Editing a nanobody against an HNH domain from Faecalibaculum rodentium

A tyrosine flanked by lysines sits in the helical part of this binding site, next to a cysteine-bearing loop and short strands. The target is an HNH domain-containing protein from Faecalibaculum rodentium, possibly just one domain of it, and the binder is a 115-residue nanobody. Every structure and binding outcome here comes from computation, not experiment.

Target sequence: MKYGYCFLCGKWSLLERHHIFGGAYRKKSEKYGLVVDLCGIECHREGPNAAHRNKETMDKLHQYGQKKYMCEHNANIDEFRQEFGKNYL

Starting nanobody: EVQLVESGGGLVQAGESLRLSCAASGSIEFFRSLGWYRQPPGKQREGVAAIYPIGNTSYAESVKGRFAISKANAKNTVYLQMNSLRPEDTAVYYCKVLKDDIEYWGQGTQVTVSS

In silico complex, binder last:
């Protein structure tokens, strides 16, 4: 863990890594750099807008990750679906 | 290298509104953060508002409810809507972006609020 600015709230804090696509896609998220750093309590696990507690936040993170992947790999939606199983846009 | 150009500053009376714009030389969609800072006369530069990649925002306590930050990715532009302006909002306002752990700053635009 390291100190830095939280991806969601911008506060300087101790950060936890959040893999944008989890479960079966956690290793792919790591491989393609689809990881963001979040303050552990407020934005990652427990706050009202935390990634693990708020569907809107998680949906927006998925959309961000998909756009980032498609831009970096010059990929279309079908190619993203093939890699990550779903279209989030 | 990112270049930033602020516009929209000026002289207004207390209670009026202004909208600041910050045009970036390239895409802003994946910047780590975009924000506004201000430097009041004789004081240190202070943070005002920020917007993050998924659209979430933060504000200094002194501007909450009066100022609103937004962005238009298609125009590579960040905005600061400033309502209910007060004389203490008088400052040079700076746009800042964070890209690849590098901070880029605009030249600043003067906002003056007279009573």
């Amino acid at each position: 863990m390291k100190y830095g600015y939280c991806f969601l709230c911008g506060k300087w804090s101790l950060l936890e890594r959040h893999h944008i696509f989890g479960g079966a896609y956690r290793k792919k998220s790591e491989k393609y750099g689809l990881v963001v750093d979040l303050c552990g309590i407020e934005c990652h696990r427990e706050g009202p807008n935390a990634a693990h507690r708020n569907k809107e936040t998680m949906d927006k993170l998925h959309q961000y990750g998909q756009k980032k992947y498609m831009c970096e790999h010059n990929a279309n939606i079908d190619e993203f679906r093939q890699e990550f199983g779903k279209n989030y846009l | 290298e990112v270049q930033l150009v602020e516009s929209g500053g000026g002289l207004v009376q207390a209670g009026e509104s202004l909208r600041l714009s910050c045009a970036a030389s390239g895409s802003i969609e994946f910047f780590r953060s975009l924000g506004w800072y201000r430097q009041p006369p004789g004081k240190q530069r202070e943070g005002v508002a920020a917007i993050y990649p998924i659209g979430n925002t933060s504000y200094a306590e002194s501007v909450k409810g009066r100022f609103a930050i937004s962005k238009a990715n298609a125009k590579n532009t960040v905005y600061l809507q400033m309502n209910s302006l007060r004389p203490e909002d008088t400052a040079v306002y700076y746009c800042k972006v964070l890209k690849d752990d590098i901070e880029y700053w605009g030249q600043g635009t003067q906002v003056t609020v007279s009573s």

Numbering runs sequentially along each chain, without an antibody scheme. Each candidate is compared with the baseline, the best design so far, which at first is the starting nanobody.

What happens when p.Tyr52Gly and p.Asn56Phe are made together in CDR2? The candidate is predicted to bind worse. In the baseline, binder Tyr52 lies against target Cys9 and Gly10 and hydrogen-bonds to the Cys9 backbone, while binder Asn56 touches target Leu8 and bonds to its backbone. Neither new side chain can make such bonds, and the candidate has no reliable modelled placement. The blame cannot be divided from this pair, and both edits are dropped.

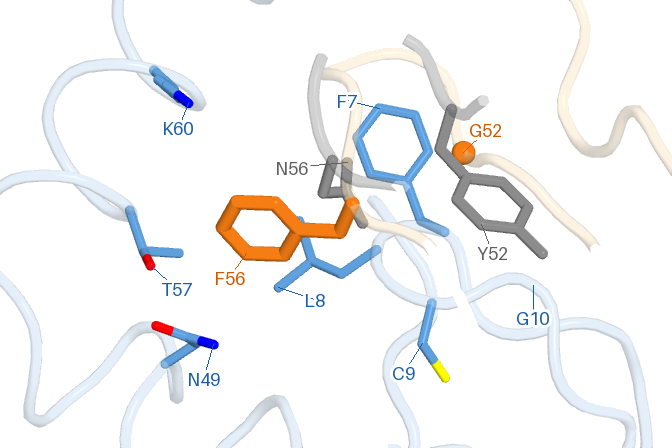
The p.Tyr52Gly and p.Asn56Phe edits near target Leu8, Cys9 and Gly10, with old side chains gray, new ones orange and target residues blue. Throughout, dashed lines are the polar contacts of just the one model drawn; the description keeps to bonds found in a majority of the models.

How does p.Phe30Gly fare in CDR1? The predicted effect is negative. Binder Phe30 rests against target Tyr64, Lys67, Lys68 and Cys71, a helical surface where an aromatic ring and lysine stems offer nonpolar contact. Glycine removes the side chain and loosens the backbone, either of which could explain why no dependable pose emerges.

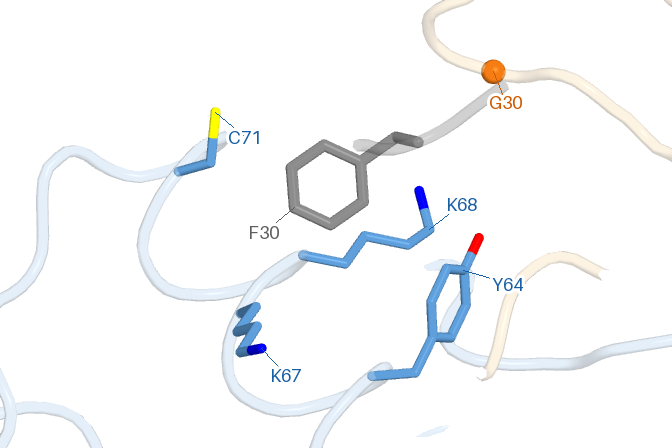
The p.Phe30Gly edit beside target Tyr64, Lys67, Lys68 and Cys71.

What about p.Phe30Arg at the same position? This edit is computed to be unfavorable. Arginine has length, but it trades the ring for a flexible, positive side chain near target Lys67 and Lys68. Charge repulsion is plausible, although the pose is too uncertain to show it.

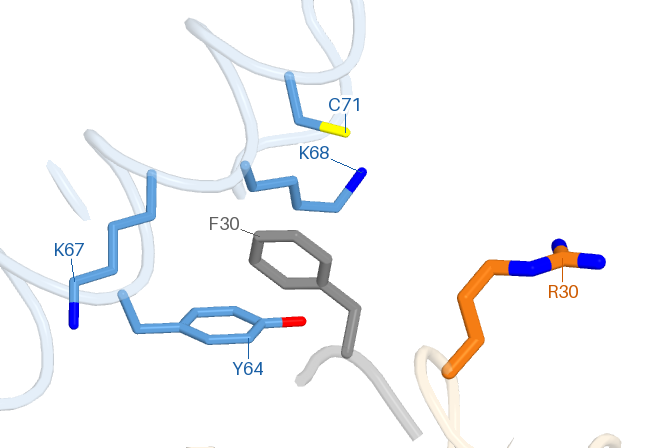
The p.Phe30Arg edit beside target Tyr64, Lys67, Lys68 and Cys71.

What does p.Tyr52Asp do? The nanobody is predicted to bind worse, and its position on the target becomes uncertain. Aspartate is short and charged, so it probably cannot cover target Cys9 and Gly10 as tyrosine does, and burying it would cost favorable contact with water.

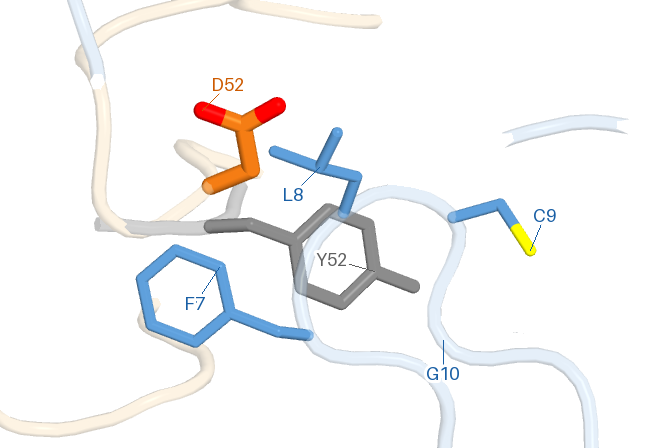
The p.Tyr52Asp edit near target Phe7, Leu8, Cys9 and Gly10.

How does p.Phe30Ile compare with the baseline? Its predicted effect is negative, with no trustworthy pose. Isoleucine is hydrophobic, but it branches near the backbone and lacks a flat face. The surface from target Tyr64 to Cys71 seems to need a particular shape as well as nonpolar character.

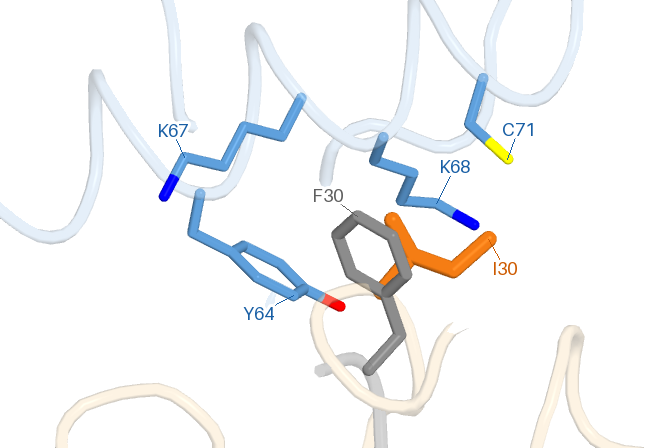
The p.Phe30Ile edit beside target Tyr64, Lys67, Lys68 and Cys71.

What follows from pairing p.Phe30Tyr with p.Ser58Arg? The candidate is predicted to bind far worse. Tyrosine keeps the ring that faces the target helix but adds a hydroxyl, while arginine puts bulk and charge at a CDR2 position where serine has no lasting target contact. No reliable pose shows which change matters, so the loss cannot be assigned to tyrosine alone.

▶ **The task**
Tally the lines in this material that hold the word "which", then reply with only the number.

▶ **Expected output**
3